(Collected data entries)

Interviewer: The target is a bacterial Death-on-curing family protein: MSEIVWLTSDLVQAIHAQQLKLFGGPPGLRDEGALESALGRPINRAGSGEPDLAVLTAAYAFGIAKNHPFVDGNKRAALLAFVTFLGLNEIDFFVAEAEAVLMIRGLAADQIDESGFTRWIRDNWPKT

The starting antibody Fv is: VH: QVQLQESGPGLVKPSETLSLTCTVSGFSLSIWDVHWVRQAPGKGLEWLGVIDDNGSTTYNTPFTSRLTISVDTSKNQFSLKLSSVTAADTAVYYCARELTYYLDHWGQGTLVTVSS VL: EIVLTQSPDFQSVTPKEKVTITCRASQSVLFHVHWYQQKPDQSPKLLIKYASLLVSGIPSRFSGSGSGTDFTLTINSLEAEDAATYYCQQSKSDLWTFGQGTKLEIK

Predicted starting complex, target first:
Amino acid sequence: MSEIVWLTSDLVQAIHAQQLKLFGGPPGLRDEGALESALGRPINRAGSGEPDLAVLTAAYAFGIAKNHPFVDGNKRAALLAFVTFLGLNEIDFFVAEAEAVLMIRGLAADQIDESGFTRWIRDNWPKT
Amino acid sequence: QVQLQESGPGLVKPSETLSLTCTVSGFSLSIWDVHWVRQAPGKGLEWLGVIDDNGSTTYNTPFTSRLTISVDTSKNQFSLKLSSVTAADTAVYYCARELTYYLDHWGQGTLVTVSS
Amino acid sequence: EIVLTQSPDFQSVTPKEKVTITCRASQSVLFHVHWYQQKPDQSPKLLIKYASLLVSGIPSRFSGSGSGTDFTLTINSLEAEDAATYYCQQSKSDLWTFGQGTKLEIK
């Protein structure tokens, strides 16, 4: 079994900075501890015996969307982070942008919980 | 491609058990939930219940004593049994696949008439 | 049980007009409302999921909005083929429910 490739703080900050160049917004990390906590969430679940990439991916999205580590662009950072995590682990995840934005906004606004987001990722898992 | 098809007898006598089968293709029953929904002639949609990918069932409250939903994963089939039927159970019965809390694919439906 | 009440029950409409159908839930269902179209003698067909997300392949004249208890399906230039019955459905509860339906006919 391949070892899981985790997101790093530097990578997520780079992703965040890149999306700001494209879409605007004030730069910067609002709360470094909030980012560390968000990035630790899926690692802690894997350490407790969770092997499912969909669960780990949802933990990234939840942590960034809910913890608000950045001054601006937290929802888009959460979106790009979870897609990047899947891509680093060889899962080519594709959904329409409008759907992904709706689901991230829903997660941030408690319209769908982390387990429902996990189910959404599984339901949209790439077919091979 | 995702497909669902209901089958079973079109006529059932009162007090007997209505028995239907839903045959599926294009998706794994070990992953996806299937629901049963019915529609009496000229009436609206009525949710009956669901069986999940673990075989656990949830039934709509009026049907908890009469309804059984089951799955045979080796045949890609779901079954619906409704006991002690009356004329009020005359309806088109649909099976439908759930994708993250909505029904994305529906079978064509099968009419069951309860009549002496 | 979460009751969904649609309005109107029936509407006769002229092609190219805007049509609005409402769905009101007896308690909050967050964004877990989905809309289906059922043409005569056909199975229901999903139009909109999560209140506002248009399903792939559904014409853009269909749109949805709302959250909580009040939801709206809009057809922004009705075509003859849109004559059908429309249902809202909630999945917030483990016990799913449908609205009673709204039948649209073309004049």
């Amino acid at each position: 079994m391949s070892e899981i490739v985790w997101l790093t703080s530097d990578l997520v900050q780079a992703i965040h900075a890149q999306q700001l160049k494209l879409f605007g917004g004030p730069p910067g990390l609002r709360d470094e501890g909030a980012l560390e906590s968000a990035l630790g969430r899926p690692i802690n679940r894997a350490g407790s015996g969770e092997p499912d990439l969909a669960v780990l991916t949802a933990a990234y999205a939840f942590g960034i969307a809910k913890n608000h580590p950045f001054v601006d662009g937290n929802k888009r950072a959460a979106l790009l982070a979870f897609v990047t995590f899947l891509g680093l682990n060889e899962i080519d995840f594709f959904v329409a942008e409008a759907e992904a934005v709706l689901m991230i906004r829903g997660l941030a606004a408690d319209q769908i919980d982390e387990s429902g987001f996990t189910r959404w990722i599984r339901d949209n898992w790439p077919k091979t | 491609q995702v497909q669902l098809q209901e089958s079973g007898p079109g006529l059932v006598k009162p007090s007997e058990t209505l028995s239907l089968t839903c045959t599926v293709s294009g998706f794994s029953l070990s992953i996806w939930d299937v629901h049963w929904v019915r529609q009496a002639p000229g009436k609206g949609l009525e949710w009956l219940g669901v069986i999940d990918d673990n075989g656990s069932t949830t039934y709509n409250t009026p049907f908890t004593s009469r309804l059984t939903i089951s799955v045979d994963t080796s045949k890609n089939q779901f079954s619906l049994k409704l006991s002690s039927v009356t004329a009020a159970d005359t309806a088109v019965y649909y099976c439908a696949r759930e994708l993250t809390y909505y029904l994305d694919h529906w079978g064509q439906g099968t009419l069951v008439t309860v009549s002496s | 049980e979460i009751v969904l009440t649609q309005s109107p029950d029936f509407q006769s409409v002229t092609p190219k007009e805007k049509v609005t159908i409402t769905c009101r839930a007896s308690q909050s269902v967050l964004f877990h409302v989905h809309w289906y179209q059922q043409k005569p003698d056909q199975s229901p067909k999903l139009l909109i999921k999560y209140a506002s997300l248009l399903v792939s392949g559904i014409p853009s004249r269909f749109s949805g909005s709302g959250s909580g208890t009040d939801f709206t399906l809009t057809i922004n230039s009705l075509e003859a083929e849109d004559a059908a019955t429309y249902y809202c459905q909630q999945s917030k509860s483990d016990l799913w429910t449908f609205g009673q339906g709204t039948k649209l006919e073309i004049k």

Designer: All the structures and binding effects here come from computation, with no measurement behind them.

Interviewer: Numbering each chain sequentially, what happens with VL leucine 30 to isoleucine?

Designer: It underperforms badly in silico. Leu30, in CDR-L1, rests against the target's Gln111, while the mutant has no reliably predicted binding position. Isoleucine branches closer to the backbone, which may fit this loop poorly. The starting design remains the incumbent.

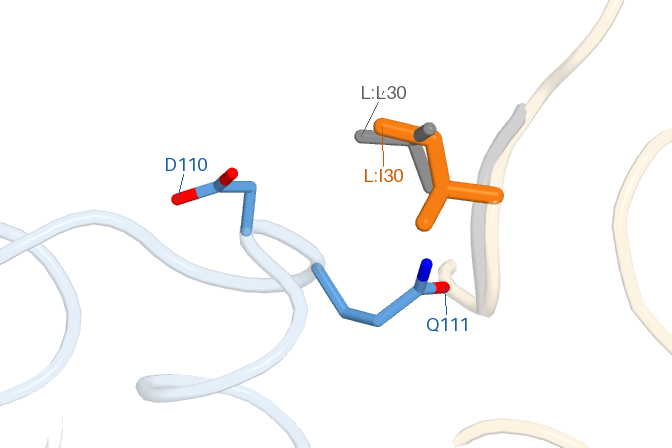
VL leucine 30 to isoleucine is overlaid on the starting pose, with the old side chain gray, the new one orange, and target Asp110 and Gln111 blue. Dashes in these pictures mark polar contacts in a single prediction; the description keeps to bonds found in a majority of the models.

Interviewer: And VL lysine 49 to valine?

▶ DIRECTIONS
Wherever the word "sequence" appears in the records above, copy that line.

▶ SOLUTION
Amino acid sequence: MSEIVWLTSDLVQAIHAQQLKLFGGPPGLRDEGALESALGRPINRAGSGEPDLAVLTAAYAFGIAKNHPFVDGNKRAALLAFVTFLGLNEIDFFVAEAEAVLMIRGLAADQIDESGFTRWIRDNWPKT
Amino acid sequence: QVQLQESGPGLVKPSETLSLTCTVSGFSLSIWDVHWVRQAPGKGLEWLGVIDDNGSTTYNTPFTSRLTISVDTSKNQFSLKLSSVTAADTAVYYCARELTYYLDHWGQGTLVTVSS
Amino acid sequence: EIVLTQSPDFQSVTPKEKVTITCRASQSVLFHVHWYQQKPDQSPKLLIKYASLLVSGIPSRFSGSGSGTDFTLTINSLEAEDAATYYCQQSKSDLWTFGQGTKLEIK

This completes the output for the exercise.